> _Records contained in a dataset_:
== Segment start ==
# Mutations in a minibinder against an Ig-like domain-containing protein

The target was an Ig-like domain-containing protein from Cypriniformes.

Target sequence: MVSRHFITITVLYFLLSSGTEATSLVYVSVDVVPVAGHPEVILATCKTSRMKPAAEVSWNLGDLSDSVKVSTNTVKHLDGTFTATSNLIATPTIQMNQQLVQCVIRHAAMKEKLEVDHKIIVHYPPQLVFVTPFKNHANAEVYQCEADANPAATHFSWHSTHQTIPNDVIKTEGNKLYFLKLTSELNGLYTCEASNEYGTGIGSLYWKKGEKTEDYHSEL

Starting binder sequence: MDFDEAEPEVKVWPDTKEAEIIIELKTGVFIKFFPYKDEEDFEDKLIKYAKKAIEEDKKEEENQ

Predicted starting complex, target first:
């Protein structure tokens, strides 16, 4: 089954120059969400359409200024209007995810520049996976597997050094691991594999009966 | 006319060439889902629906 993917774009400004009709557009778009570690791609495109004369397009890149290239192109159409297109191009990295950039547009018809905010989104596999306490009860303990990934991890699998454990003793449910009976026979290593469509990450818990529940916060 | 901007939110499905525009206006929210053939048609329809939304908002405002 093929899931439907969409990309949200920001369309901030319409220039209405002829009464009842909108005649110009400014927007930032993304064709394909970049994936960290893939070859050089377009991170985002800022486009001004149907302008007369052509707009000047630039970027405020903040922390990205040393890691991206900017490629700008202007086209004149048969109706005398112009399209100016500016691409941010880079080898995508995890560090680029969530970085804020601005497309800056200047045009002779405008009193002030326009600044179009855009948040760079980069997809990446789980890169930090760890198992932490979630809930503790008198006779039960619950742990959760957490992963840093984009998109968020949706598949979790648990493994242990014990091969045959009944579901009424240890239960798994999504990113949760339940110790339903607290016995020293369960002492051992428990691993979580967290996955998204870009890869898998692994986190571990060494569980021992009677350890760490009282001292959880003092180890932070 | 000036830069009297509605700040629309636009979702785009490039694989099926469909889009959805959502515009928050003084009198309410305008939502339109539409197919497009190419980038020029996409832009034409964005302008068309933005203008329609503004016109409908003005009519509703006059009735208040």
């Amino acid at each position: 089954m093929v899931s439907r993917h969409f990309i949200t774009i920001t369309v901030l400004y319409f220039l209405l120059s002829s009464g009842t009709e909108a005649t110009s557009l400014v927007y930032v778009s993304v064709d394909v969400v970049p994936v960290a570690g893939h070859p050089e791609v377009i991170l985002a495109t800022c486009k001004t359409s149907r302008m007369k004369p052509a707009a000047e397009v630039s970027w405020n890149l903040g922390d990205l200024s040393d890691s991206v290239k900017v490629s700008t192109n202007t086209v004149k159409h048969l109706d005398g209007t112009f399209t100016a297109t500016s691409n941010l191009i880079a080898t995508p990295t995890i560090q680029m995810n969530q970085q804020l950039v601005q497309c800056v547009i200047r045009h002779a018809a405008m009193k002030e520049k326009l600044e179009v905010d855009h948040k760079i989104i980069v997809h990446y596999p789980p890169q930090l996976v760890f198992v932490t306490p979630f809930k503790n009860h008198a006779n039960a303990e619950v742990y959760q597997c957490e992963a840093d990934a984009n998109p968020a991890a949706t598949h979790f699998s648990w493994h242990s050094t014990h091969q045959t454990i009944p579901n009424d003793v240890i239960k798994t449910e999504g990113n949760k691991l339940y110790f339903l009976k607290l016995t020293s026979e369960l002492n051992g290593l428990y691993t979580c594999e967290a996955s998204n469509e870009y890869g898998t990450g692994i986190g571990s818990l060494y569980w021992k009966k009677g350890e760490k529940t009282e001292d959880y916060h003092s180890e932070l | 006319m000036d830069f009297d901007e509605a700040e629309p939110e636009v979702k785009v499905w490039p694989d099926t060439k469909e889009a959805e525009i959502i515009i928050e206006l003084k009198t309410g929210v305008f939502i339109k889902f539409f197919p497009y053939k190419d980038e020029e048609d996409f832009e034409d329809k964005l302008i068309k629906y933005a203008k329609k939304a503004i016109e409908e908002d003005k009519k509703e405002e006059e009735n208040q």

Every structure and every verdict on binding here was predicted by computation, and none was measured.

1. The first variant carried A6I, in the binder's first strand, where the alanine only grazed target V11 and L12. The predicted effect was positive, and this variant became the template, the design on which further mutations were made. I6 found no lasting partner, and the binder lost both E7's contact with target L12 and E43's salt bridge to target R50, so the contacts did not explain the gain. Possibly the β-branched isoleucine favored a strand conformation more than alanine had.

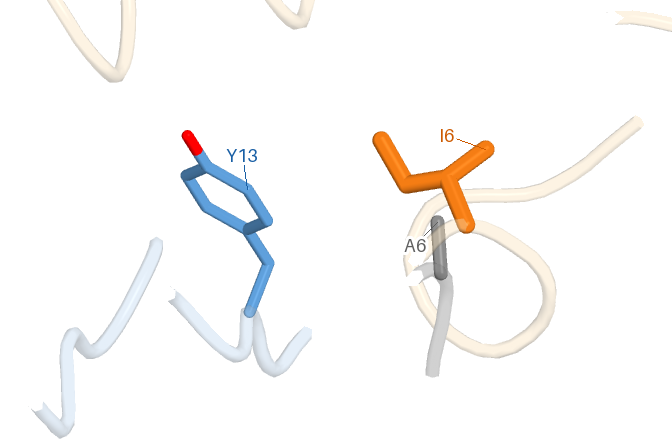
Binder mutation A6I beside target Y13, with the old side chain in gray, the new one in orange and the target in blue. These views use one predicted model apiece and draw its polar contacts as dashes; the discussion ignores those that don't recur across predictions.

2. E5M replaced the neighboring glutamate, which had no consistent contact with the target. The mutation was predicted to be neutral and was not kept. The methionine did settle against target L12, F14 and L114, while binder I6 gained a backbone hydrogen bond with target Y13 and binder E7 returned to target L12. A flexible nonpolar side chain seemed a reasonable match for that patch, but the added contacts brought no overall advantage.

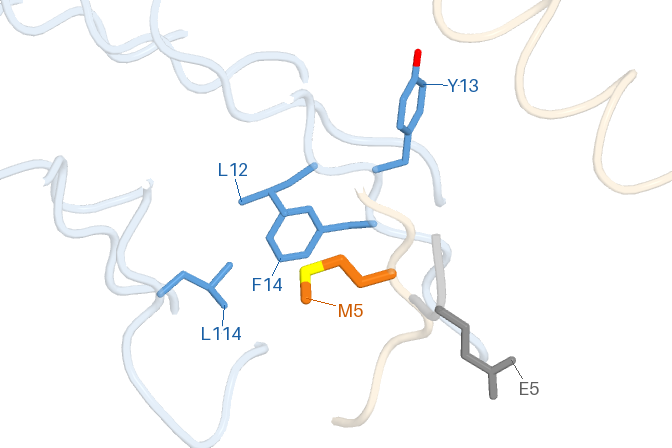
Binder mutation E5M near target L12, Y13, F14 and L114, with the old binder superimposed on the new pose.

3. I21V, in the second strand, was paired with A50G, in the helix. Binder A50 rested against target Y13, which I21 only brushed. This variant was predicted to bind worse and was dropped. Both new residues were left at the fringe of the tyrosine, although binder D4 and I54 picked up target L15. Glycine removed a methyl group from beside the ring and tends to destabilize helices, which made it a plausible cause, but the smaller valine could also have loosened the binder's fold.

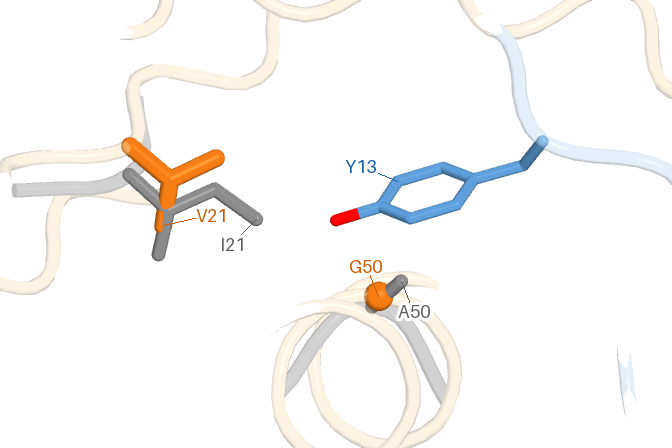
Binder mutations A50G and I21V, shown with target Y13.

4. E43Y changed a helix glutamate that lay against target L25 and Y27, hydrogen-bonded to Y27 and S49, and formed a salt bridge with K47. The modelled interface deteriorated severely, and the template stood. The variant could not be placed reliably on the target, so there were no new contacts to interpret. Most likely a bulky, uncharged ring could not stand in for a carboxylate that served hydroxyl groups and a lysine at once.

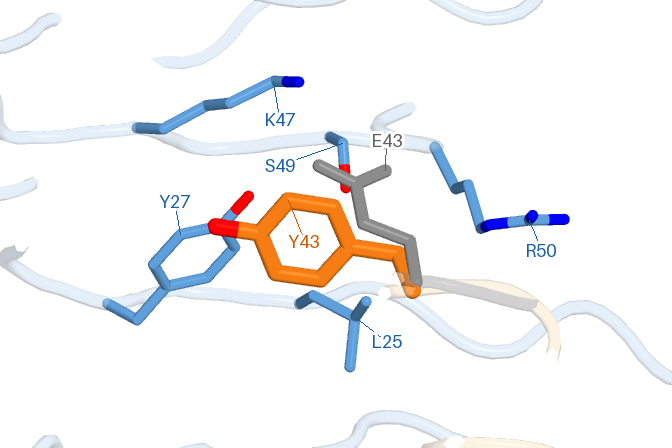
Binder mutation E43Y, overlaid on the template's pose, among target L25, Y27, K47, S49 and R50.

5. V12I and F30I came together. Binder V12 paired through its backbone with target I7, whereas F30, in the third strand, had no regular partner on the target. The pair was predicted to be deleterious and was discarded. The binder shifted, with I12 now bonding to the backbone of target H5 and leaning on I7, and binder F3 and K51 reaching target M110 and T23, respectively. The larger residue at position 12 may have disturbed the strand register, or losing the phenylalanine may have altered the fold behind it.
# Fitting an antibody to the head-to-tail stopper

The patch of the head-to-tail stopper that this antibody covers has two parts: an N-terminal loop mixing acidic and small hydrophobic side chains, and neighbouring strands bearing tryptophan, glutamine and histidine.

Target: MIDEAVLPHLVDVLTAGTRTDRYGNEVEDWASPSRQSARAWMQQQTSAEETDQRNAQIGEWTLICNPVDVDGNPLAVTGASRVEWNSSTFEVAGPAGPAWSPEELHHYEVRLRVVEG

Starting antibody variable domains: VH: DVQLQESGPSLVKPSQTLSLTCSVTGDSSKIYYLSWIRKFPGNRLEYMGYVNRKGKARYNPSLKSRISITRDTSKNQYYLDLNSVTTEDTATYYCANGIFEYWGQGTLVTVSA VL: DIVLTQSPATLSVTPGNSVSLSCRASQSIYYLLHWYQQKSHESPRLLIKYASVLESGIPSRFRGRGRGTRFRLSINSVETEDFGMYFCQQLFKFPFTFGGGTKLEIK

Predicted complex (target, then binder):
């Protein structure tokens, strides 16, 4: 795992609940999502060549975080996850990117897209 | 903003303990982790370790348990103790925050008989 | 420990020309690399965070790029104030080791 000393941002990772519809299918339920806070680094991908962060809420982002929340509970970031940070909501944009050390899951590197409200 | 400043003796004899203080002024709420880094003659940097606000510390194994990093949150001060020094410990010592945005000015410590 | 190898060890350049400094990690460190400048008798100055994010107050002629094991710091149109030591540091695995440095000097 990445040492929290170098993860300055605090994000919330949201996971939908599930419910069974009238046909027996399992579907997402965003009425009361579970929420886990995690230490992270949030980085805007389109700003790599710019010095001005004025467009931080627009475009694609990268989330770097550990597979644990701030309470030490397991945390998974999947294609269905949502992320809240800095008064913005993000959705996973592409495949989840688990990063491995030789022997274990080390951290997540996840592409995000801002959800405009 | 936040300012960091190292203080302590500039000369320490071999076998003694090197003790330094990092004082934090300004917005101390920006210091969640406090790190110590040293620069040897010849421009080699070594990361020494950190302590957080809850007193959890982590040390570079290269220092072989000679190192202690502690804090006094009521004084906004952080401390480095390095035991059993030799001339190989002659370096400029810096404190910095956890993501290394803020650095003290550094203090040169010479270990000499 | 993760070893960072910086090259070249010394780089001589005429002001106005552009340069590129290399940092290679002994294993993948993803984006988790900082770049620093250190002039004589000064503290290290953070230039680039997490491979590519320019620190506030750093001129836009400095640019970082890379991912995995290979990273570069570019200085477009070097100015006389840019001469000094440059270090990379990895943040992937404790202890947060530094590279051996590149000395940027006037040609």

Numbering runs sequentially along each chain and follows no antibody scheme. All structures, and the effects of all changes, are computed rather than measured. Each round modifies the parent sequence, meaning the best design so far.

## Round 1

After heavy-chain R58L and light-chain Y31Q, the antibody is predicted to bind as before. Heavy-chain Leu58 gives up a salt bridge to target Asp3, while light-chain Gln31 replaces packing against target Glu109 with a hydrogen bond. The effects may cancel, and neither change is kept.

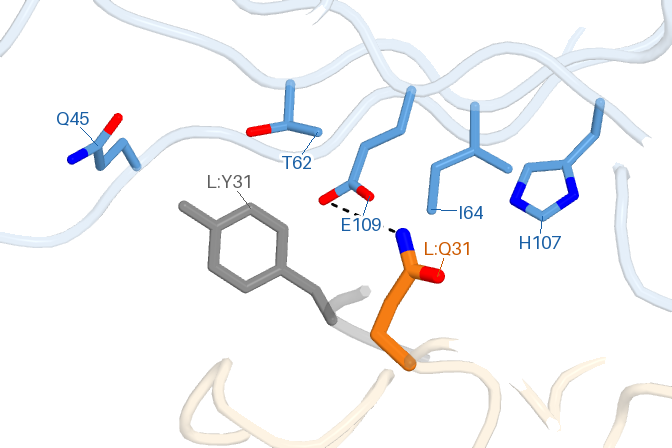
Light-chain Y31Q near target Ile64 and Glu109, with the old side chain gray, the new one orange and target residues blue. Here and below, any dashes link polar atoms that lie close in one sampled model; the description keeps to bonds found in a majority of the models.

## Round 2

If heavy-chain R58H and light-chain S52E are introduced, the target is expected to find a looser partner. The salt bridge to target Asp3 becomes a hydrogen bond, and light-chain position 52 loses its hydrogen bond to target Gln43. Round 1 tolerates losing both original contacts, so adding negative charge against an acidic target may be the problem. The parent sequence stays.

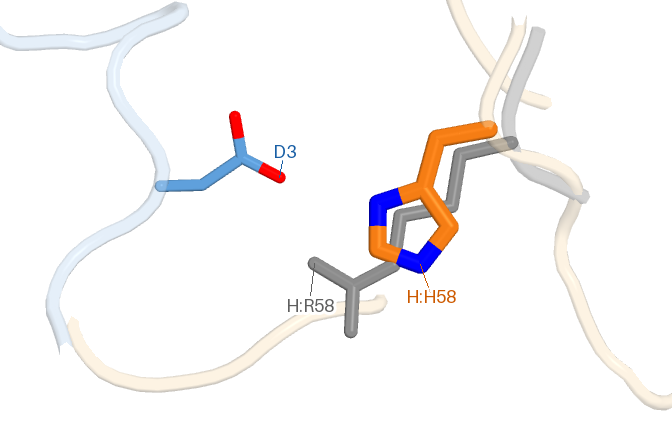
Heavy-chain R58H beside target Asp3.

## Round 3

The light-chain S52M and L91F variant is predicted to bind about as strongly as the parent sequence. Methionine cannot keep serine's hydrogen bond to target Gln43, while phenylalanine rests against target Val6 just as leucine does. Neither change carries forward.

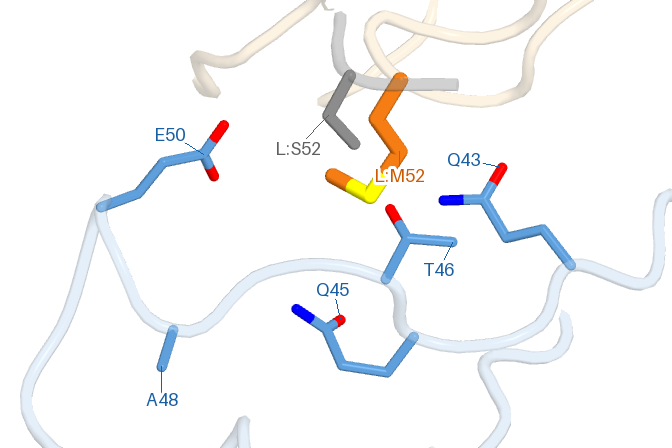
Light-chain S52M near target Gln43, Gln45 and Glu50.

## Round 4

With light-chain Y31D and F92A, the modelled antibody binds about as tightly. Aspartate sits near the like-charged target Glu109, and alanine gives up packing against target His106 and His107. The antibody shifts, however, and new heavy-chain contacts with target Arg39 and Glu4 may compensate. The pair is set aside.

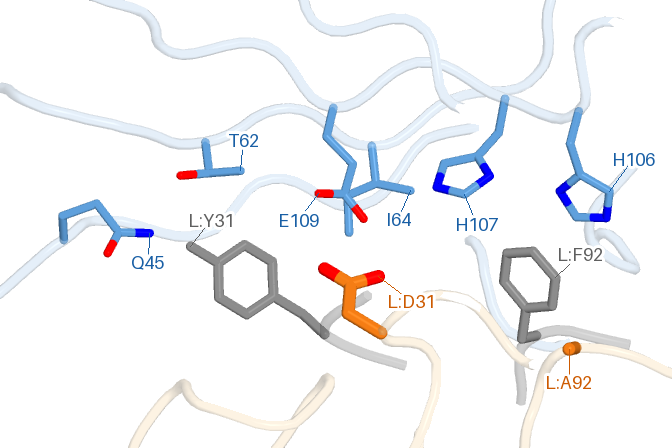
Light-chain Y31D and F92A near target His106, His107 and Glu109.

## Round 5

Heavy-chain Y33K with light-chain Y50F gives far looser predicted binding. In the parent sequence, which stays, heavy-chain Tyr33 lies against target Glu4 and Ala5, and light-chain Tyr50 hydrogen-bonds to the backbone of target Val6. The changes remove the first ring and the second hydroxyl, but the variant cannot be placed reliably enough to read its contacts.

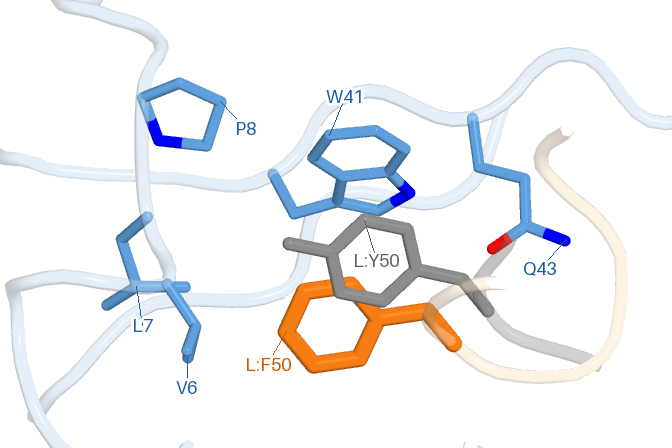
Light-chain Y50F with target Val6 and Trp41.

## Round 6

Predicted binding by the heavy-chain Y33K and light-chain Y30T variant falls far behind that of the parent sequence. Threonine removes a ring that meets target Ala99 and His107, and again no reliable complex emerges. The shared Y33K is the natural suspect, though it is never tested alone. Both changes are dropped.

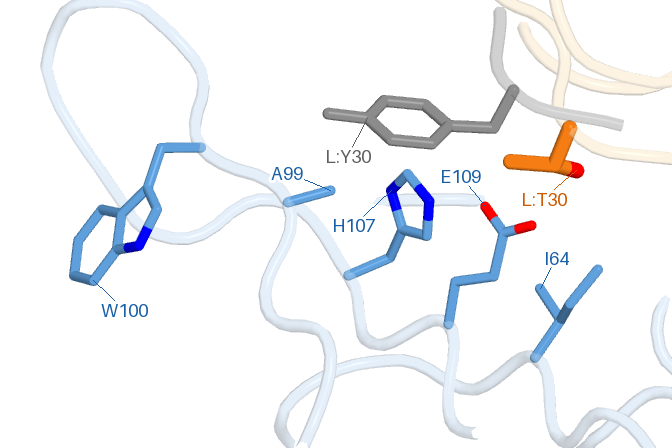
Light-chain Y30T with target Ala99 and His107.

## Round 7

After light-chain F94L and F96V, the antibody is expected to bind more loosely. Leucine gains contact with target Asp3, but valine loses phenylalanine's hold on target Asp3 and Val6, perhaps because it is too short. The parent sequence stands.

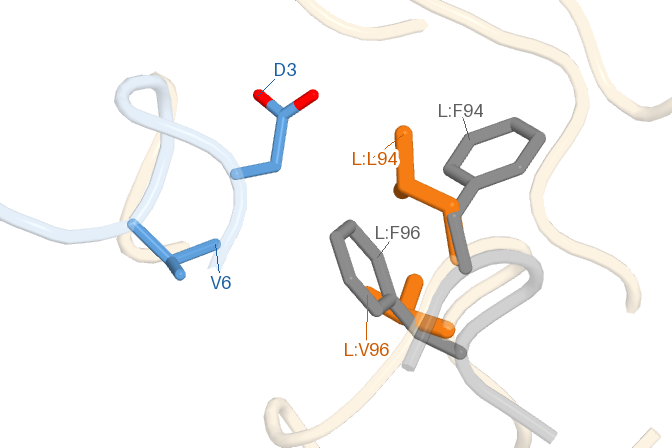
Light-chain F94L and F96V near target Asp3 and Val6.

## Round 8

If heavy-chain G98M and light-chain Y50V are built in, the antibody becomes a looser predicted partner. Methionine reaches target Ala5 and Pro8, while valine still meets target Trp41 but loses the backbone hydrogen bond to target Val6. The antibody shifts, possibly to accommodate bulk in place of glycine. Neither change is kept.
== Segment end ==
> _What you have to do_:
Tally every line of the data that includes "gives". Report the number and nothing more.

> _Response to this task_:
3